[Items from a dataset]
◇ ◇ ◇
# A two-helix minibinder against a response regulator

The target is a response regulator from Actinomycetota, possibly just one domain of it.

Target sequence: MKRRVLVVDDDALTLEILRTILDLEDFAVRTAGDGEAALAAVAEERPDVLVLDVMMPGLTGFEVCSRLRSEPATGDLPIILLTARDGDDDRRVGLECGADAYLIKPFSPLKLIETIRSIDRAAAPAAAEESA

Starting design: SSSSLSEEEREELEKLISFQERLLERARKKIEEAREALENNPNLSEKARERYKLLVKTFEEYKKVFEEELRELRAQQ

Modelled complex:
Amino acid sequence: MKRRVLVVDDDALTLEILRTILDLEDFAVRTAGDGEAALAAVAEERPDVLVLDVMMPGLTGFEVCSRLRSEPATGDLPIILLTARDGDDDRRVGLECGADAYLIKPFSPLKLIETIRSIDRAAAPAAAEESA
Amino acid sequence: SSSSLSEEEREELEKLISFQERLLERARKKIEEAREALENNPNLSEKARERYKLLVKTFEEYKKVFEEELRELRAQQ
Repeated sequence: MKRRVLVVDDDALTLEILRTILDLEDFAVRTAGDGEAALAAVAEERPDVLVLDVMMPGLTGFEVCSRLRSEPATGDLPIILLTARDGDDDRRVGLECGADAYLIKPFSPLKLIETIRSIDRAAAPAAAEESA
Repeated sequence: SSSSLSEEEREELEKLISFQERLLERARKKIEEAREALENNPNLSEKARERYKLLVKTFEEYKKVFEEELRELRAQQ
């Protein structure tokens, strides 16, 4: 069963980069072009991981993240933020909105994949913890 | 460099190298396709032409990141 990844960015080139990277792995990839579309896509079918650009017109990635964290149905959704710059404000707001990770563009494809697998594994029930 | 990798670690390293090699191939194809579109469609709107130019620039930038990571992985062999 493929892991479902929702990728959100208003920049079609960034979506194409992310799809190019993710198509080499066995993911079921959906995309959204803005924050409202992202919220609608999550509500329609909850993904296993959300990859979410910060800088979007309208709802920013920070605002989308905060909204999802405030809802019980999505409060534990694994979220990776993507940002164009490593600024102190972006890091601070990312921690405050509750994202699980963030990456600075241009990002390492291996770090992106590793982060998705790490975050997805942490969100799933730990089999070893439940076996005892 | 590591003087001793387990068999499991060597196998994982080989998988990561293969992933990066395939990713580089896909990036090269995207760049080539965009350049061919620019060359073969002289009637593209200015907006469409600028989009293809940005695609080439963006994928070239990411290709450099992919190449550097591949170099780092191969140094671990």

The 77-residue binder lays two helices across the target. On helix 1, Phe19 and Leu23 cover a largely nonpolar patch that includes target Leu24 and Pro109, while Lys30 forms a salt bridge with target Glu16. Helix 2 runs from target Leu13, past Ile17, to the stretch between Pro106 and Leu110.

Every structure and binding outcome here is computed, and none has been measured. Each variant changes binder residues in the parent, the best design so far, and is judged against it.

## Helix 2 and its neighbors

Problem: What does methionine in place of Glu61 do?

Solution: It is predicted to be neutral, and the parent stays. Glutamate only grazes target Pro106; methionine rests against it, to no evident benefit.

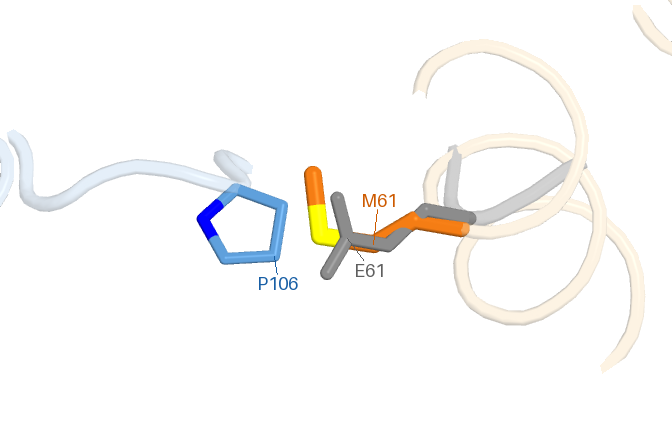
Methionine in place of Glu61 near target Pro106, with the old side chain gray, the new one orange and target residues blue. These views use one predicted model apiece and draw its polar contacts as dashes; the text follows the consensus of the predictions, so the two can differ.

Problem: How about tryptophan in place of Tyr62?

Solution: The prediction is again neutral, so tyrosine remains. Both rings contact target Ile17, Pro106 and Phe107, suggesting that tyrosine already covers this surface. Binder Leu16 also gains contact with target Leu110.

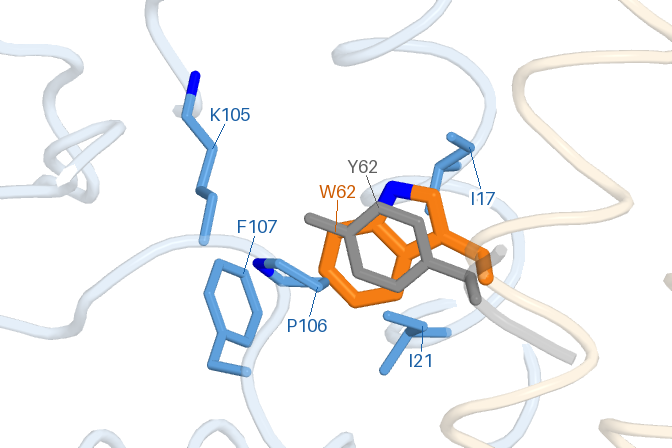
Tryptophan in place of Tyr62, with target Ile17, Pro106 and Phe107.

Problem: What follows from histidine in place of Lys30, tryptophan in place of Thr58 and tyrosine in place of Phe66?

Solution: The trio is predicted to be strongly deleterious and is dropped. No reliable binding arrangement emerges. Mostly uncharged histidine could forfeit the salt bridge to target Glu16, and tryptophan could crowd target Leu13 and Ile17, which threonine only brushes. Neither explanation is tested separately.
◇ ◇ ◇
What needs to be done: Produce an exact repeat of the lines from the one containing "Problem: What follows" through the last line of the data, and nothing more.

Written solution:
Problem: What follows from histidine in place of Lys30, tryptophan in place of Thr58 and tyrosine in place of Phe66?

Solution: The trio is predicted to be strongly deleterious and is dropped. No reliable binding arrangement emerges. Mostly uncharged histidine could forfeit the salt bridge to target Glu16, and tryptophan could crowd target Leu13 and Ile17, which threonine only brushes. Neither explanation is tested separately.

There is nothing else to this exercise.